Simulasi Penanganan Teroris (Antara)

Jakarta, Aktual.com – Pengamat terorisme dari Universitas Indonesia, Al Chaidar, memandang sudah saatnya pemerintah Indonesia dan Filipina melakukan pembebasan sandera melalui operasi militer, setelah satu lagi WNI diculik kelompok separatis bersenjata Abu Sayyaf di perairan Malaysia pada 3 Agustus kemarin.

Menurut Chaidar, tindakan Abu Sayyaf menculik WNI, terlebih yang beragama Islam, tidak sesuai dengan semangat jihad yang diperjuangkan kelompok Muslim minoritas tersebut.

“Kalau mereka menculik orang beragama lain masih ada kemenangan teologis bagi mereka, mereka masih punya motif. Tetapi kalau menyerang Muslim ya sudah (kita) serang saja habis-habisan, tidak perlu ada negosiasi lagi,” ujar dia, Selasa (9/8).

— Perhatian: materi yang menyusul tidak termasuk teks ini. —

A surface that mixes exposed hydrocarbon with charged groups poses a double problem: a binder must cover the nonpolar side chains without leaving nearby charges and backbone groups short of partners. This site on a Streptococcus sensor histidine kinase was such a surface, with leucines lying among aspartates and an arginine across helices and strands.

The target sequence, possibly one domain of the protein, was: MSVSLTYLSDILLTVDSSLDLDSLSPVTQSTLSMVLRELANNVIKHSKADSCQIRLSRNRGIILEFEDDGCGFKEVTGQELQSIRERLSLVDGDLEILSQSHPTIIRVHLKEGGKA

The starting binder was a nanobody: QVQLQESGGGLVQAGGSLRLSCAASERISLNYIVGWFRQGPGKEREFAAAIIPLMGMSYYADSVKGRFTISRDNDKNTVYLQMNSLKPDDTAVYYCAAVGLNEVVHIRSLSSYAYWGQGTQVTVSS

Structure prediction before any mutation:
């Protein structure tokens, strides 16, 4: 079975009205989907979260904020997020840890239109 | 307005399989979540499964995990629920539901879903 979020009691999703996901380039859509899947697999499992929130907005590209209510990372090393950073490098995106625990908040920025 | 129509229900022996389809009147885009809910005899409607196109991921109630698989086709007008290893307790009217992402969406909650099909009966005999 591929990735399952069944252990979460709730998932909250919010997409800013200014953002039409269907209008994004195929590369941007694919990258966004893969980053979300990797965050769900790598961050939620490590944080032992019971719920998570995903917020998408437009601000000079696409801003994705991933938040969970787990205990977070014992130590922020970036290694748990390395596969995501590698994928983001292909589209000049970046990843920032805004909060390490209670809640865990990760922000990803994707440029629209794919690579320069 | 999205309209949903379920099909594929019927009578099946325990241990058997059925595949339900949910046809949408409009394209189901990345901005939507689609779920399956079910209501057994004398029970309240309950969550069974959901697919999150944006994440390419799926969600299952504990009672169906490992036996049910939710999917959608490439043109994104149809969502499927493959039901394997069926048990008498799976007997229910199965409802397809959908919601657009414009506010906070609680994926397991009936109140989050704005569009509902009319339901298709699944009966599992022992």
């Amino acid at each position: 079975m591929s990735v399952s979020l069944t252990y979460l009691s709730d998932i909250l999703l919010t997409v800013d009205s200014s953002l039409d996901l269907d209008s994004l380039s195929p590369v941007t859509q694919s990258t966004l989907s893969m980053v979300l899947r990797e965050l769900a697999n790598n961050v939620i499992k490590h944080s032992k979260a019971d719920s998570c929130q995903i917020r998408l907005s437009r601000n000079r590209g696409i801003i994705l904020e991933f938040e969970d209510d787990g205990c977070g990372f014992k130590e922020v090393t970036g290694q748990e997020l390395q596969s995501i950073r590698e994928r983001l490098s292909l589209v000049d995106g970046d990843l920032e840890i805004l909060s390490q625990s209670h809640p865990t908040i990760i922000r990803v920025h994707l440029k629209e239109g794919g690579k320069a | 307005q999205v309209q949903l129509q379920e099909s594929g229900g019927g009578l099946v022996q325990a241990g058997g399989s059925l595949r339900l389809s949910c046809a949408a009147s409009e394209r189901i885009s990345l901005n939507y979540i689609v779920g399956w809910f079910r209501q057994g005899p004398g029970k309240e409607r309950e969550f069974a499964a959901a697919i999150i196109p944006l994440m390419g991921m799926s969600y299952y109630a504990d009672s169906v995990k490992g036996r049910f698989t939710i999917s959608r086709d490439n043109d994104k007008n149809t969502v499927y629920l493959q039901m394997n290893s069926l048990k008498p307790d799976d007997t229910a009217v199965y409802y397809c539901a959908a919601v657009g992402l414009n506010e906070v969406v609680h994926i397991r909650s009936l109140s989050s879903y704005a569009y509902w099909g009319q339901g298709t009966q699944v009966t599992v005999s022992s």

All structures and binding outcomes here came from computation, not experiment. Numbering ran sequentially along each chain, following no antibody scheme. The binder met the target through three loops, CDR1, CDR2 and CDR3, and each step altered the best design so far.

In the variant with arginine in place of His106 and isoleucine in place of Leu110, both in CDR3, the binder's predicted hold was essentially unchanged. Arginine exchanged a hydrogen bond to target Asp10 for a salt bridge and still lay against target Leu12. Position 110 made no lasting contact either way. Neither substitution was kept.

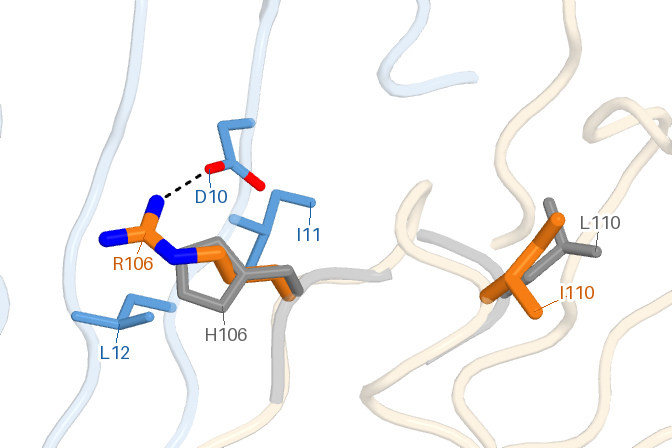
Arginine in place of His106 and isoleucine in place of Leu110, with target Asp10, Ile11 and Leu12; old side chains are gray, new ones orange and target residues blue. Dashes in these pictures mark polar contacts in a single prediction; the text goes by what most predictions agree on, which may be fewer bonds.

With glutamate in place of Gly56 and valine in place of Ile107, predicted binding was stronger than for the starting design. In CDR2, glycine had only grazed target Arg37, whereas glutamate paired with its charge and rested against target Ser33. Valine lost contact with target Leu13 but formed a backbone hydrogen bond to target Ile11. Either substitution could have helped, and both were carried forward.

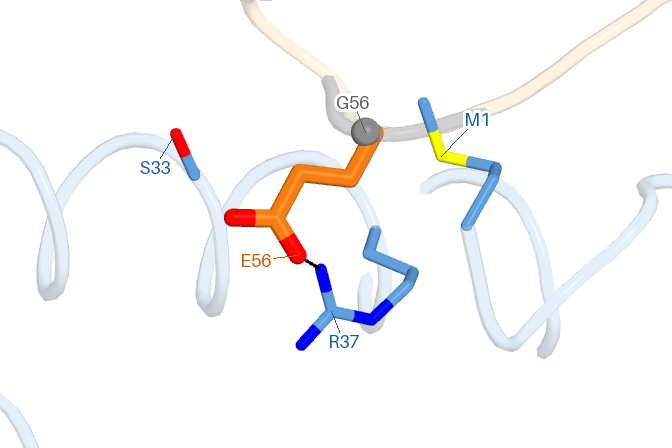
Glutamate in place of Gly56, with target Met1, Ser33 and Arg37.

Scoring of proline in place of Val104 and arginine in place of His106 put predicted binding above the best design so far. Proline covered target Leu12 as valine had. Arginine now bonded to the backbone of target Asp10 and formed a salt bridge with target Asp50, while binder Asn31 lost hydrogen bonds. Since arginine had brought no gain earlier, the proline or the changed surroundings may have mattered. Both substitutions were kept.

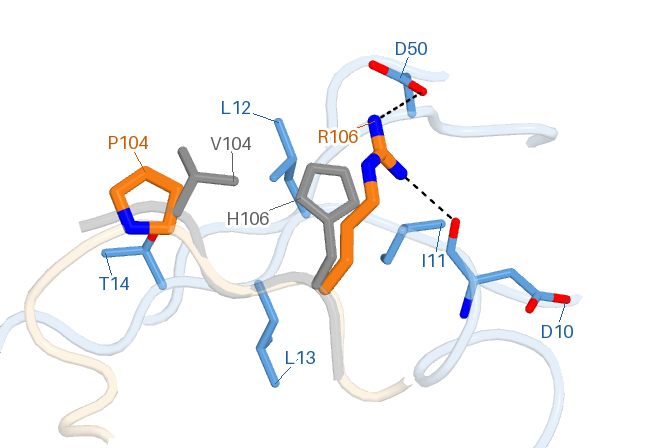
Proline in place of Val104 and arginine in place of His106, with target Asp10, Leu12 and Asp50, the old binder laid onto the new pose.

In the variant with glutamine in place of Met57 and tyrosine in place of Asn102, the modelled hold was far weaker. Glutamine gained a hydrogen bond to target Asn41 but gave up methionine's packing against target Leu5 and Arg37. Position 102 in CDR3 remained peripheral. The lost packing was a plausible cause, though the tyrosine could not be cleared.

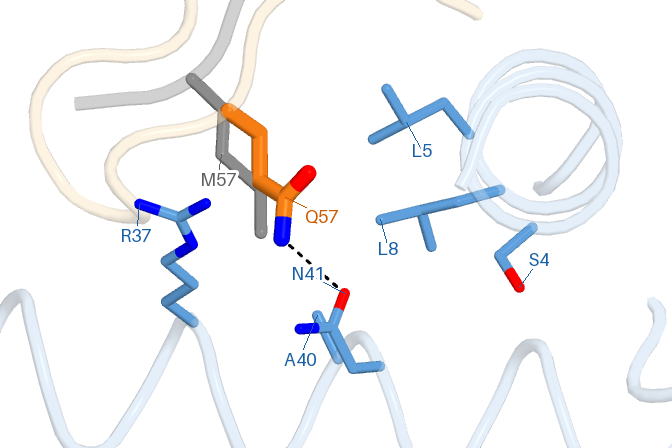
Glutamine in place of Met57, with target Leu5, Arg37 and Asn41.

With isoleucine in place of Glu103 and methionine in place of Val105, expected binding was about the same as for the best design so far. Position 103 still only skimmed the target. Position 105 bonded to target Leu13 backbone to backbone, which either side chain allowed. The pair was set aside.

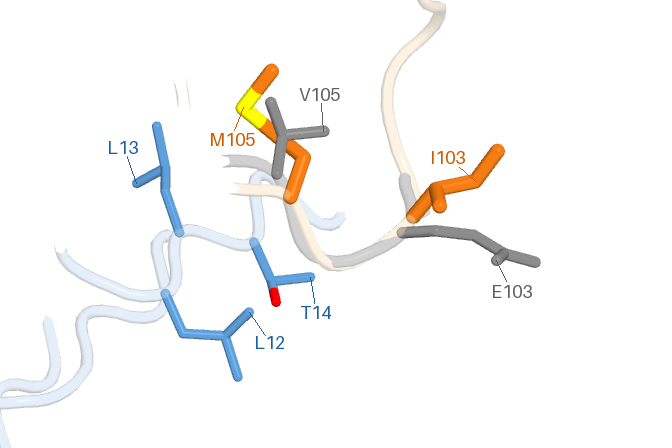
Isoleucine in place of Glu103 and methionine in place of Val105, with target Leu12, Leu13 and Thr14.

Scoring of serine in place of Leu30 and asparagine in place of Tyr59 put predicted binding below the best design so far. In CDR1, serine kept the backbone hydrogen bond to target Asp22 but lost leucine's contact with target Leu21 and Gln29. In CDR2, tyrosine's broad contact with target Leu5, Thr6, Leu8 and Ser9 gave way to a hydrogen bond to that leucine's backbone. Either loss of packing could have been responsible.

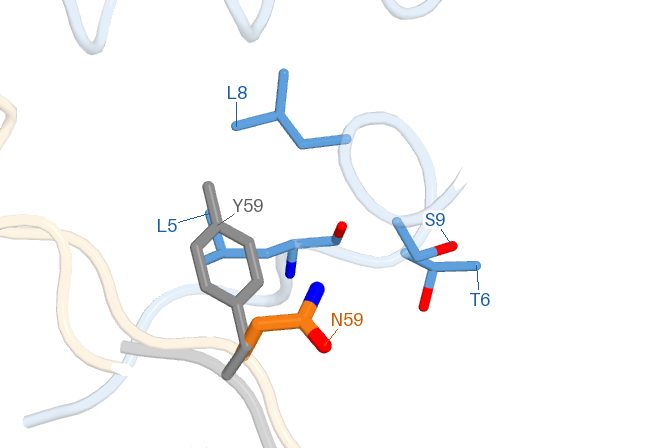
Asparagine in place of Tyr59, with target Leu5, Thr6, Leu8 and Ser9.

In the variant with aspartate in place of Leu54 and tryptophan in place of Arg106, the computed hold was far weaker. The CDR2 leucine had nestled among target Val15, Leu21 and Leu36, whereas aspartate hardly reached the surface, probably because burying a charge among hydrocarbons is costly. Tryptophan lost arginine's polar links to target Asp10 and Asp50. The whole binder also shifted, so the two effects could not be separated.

Chaidar menganggap peristiwa penyanderaan yang telah lima kali menimpa WNI, sebagai pernyataan perang yang harus ditanggapi serius oleh pemerintah Indonesia.

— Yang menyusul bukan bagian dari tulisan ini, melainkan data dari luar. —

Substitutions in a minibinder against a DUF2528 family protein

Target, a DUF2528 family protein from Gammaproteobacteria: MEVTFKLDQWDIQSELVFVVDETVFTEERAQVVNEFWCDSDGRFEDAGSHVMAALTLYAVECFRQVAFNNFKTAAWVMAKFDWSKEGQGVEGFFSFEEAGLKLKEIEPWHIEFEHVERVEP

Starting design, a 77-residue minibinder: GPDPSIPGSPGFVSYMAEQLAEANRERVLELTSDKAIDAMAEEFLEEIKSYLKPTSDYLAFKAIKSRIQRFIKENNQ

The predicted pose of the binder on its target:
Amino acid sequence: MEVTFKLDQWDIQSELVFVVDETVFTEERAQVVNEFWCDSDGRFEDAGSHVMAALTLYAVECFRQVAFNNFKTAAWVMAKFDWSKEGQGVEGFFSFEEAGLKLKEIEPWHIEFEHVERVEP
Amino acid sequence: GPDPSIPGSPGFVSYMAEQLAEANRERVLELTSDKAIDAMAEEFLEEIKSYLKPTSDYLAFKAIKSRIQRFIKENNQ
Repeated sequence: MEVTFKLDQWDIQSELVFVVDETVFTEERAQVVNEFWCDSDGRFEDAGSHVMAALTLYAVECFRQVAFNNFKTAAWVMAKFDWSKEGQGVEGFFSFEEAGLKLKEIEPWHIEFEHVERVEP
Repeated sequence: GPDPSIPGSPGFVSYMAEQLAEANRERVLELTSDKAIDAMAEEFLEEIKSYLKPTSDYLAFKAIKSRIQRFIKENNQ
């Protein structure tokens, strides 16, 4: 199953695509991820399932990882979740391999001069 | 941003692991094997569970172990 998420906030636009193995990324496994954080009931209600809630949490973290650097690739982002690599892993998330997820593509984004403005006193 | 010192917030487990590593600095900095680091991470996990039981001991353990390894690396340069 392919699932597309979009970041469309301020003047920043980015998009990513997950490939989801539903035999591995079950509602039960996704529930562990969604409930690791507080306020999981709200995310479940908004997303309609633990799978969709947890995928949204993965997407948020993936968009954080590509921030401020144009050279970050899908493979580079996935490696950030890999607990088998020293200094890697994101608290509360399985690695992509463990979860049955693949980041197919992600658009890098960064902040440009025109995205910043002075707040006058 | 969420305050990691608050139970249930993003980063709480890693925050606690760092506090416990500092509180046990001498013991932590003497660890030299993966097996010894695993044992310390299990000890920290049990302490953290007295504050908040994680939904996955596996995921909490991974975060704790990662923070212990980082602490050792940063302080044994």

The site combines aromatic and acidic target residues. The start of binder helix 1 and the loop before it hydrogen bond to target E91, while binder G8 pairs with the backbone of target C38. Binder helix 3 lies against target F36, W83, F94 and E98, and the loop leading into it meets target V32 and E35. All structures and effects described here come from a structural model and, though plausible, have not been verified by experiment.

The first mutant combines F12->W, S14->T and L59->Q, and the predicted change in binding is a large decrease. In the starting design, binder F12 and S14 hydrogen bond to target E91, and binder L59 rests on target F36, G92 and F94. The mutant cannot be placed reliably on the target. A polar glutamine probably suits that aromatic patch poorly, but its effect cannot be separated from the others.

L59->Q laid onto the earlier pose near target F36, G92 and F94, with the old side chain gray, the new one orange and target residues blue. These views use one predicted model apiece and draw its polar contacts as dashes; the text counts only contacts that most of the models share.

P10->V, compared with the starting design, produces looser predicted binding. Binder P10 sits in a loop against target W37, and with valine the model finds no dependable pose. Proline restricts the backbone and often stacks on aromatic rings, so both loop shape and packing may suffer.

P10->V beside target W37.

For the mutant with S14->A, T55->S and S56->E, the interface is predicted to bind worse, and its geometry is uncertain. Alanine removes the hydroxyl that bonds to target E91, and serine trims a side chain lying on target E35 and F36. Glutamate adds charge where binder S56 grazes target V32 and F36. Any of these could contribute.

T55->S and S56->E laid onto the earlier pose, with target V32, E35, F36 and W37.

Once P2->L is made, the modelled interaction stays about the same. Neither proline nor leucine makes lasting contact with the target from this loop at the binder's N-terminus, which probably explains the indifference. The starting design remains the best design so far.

“Opsi perang jauh lebih masuk akal, karena kalau negosiasi nanti mereka akan menculik lagi,” tutur pria asal Aceh itu.

Proses perundingan, menurut dia, juga semakin rumit karena posisi penyanderaan yang berada di teritori Filipina membuat pemerintah Indonesia tidak leluasa bertindak.

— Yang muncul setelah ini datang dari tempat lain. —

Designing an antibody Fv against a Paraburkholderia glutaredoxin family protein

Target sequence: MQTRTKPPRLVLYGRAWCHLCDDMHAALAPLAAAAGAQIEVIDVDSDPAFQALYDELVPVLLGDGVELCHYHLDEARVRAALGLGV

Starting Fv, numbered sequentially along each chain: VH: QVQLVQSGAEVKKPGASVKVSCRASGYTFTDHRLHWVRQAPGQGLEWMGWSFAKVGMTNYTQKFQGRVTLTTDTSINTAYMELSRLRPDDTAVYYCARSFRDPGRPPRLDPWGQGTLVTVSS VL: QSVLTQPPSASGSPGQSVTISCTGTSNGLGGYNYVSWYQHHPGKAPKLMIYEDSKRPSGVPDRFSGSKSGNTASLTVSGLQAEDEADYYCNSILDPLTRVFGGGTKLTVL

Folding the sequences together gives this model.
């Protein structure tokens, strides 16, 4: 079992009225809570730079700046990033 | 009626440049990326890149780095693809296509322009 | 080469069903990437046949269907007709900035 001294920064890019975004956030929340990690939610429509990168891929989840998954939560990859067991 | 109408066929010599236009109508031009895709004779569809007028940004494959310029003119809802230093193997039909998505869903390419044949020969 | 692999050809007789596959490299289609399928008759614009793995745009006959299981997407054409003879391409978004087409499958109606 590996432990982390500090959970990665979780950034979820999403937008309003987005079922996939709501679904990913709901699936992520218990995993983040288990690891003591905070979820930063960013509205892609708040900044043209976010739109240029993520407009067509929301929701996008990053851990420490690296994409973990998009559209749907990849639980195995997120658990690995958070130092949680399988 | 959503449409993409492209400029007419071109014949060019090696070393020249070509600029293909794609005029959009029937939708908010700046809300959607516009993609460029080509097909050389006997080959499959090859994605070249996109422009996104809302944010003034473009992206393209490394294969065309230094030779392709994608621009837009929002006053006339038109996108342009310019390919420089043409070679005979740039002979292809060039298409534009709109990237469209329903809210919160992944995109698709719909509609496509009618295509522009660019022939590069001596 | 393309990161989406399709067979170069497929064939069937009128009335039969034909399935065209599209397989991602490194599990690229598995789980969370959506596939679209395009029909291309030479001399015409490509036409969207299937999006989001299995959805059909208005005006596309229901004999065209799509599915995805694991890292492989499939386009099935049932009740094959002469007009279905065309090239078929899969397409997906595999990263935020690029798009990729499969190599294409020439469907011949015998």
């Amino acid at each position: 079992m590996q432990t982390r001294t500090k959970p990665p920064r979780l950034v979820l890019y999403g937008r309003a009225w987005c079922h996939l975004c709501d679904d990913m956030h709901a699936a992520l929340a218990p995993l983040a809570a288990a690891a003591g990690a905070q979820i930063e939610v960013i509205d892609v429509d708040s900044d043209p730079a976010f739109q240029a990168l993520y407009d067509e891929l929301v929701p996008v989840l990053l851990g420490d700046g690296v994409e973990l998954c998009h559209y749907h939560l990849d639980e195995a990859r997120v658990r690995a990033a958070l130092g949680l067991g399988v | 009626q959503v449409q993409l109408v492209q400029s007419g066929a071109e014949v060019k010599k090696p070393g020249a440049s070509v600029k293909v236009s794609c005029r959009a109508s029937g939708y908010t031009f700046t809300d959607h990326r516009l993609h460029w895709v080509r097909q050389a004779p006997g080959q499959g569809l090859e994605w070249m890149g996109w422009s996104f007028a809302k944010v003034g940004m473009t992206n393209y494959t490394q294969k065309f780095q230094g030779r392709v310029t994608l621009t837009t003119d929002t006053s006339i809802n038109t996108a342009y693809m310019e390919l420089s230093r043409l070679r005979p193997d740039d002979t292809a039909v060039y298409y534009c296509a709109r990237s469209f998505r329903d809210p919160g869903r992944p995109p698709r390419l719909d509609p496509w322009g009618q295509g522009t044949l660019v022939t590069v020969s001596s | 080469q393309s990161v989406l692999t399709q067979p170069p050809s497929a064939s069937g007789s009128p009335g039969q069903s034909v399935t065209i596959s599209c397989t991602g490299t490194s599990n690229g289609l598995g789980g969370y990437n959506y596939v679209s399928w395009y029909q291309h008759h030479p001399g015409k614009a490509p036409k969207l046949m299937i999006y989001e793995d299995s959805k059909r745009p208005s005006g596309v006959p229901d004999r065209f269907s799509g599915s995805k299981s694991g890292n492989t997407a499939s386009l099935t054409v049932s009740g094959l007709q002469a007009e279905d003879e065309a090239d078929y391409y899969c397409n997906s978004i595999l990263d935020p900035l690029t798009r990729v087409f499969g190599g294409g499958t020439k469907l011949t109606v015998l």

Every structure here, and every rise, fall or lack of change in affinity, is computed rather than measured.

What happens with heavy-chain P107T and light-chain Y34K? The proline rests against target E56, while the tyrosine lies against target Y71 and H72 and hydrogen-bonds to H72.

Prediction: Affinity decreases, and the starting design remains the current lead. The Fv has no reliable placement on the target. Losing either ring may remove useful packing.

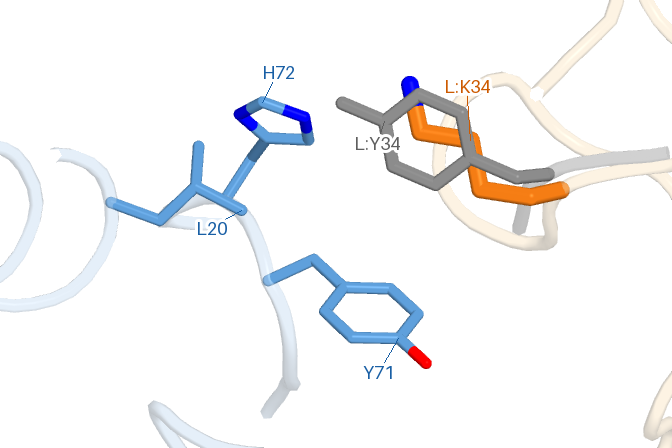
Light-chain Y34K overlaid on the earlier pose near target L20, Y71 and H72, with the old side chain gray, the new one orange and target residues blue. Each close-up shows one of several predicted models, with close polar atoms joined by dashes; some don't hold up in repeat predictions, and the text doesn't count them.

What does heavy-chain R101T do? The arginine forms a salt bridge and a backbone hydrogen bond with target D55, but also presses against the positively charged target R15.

Sementara itu, Panglima TNI Jenderal Gatot Nurmantyo menyatakan pasukan khusus TNI telah siap bila sewaktu-waktu perlu dikerahkan ke daerah operasi guna menyelamatkan sandera WNI di Filipina.

“Kepada satuan-satuan operasi pasukan khusus untuk siap dengan segala kemungkinan apabila TNI diberi peluang untuk melakukan operasi pembebasan WNI yang disandera oleh kelompok teroris Abu Sayyaf di Filipina,” kata Panglima TNI, di Jakarta, Senin (8/8).

Namun demikian, hal itu tidaklah mudah karena konstitusi Filipina melarang keterlibatan militer asing di wilayah kedaulatannya.